A lot of material can be found on the web. See the useful links page. However there is also an excellent hardcopy book by Philip Nelson "Biological Physics" covering many areas of biophysics. In assignments, I will give reference to web material as well.

Grading and Evaluations

Since this is an interdisciplinary topic, the way students participate in the course will vary. Therefore evaluation of student performance will depend on this. The instructor will try hard to gauge how much has been learned and this will be based on a couple of factors.

Homework

• The homework will be mostly in the form of projects that take a week to complete. Most of the projects are designed to be collaborative and are done in teams with normally three students, each with different backgrounds. There will also be the option of longer projects that take two weeks, that will be more challenging and require more initiative. Follow the instructions in How to turn in assignments carefully. If you have a biology background, you won't need to know how to program, or much physics, and if you're a physics major, you won't need to know any biology. It's fine if you do, but the idea of this course is that projects are collaborative. 
• Weight: 80%

 

Final Presentations

The last week of class will be devoted to given presentations on more challenging projects that the team has developed. The time for these presentation should be set to the final exam time: 

Wednesday, June 9        4:00–7:00 p.m.

• Weight: 20%

Acknowledgements

This work was funded by National Science Foundation CCLI Grant DUE-0942207.

 

Title IX reporting

Please be aware that under the UC Policy on Sexual Violence and Sexual Harassment, faculty and student employees (including Teaching Assistants, Readers, Tutors, etc.) are “responsible employees” and are required to notify the Title IX Officer of any reports of incidents of sexual harassment and sexual violence (sexual assault, domestic and dating violence, stalking, etc.) involving students.
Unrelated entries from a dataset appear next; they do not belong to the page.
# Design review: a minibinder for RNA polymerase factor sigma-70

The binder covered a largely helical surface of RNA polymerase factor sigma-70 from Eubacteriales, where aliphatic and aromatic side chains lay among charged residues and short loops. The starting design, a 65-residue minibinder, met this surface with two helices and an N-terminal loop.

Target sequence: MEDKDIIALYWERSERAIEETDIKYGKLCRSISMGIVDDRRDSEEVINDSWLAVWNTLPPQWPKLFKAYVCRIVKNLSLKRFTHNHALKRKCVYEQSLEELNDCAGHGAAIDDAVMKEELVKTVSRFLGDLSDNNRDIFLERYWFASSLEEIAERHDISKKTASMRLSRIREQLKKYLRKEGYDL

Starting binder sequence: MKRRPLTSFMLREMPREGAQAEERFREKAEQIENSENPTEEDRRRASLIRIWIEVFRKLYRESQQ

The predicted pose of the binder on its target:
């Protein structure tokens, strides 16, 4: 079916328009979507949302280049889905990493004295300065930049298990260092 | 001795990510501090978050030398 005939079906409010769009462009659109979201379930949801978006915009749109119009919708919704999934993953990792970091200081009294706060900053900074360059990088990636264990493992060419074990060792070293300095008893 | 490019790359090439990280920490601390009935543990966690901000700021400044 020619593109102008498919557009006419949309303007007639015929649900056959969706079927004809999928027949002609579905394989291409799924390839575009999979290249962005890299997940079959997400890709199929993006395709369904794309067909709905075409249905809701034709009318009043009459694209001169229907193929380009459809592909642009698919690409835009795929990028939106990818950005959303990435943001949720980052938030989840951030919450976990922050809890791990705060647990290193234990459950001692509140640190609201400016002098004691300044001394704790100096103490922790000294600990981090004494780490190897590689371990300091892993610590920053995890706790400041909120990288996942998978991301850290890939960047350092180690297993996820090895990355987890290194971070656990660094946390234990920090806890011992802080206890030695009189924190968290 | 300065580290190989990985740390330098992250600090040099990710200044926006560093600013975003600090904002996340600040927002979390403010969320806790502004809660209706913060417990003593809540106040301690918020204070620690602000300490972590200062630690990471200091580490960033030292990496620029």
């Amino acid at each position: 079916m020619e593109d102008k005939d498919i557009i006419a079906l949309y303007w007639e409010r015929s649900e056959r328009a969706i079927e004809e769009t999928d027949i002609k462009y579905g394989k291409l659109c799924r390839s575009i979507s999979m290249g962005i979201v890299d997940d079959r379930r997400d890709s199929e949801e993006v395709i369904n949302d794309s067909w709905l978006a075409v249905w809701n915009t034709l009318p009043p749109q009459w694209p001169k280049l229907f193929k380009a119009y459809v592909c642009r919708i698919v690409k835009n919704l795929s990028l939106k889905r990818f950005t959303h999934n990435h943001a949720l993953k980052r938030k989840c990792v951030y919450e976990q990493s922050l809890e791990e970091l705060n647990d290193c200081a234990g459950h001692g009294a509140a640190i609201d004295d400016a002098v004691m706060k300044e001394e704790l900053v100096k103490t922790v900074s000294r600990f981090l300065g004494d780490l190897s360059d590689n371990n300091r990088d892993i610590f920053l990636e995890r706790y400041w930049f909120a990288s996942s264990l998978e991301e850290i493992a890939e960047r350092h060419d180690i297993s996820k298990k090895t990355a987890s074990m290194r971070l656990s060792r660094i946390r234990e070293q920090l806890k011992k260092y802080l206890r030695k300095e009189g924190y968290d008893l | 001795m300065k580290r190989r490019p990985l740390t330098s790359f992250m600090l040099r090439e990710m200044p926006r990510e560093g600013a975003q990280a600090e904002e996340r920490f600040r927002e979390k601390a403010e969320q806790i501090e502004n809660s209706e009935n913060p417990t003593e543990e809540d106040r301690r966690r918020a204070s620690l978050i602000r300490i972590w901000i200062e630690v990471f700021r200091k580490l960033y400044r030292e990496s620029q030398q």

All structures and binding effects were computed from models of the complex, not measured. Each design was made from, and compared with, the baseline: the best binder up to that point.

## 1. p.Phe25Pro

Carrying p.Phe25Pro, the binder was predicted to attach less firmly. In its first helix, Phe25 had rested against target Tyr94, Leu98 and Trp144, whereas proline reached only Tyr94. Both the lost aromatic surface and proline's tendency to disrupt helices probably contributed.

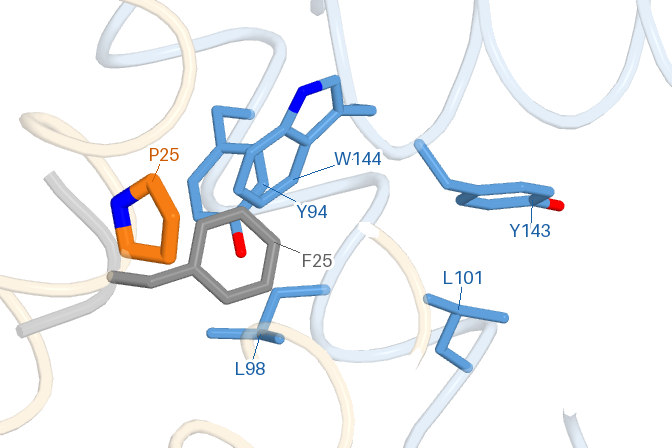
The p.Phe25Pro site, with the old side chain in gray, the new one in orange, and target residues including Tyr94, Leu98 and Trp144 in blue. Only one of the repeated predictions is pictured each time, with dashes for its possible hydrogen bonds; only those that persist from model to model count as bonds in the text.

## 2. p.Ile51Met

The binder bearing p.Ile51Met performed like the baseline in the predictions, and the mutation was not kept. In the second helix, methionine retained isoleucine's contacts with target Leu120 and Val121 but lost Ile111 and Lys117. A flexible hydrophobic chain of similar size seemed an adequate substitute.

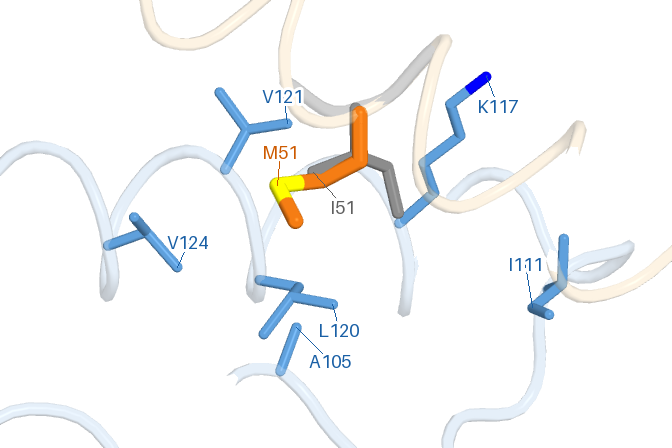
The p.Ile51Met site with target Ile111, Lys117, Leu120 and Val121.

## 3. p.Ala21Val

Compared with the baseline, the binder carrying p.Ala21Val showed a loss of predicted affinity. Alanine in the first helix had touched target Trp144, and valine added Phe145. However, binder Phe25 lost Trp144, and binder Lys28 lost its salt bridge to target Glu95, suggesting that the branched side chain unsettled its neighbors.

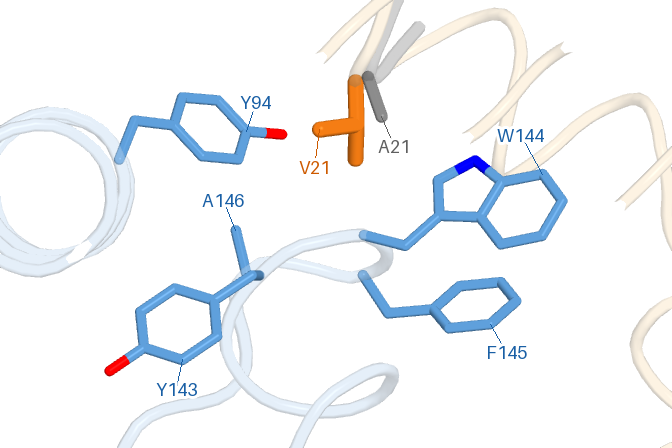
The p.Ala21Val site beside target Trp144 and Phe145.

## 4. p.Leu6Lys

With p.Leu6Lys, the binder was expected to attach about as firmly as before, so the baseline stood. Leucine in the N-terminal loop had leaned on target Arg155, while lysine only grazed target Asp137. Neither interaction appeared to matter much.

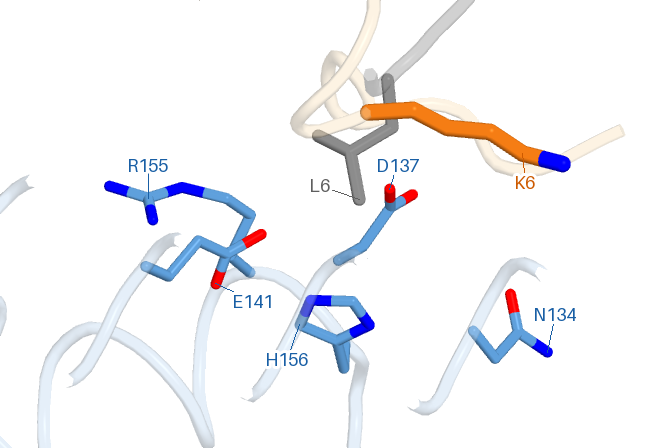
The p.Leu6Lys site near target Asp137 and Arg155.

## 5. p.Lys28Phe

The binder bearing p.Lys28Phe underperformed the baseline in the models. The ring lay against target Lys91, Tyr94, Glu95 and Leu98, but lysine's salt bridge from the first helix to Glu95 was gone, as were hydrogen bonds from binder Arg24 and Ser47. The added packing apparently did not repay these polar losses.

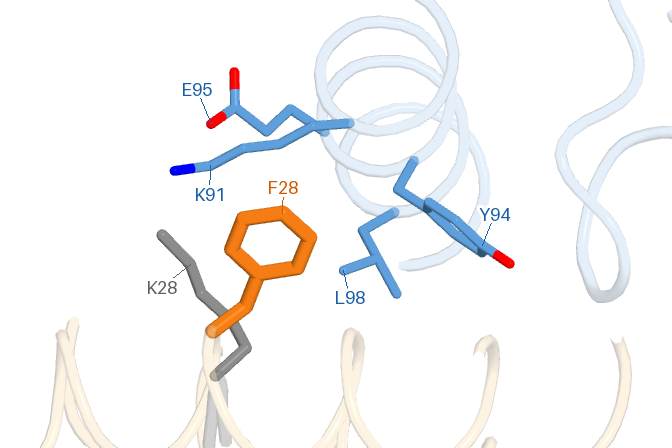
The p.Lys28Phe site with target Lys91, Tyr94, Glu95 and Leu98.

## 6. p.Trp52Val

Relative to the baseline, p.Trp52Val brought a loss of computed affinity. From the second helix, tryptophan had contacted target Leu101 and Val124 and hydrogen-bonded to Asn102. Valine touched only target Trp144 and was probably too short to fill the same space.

Academic freedom exceptions exist for disclosures made within a class discussion or assignment related to course content; under those conditions only, a report to the Title IX Officer is not required. 

You might also not be aware, but if you discriminate against a student based on gender, for example,  show a pattern of ignoring a teammate based on gender, this can get reported to faculty who will then be obligated to report this behavior to the Title IX Officer.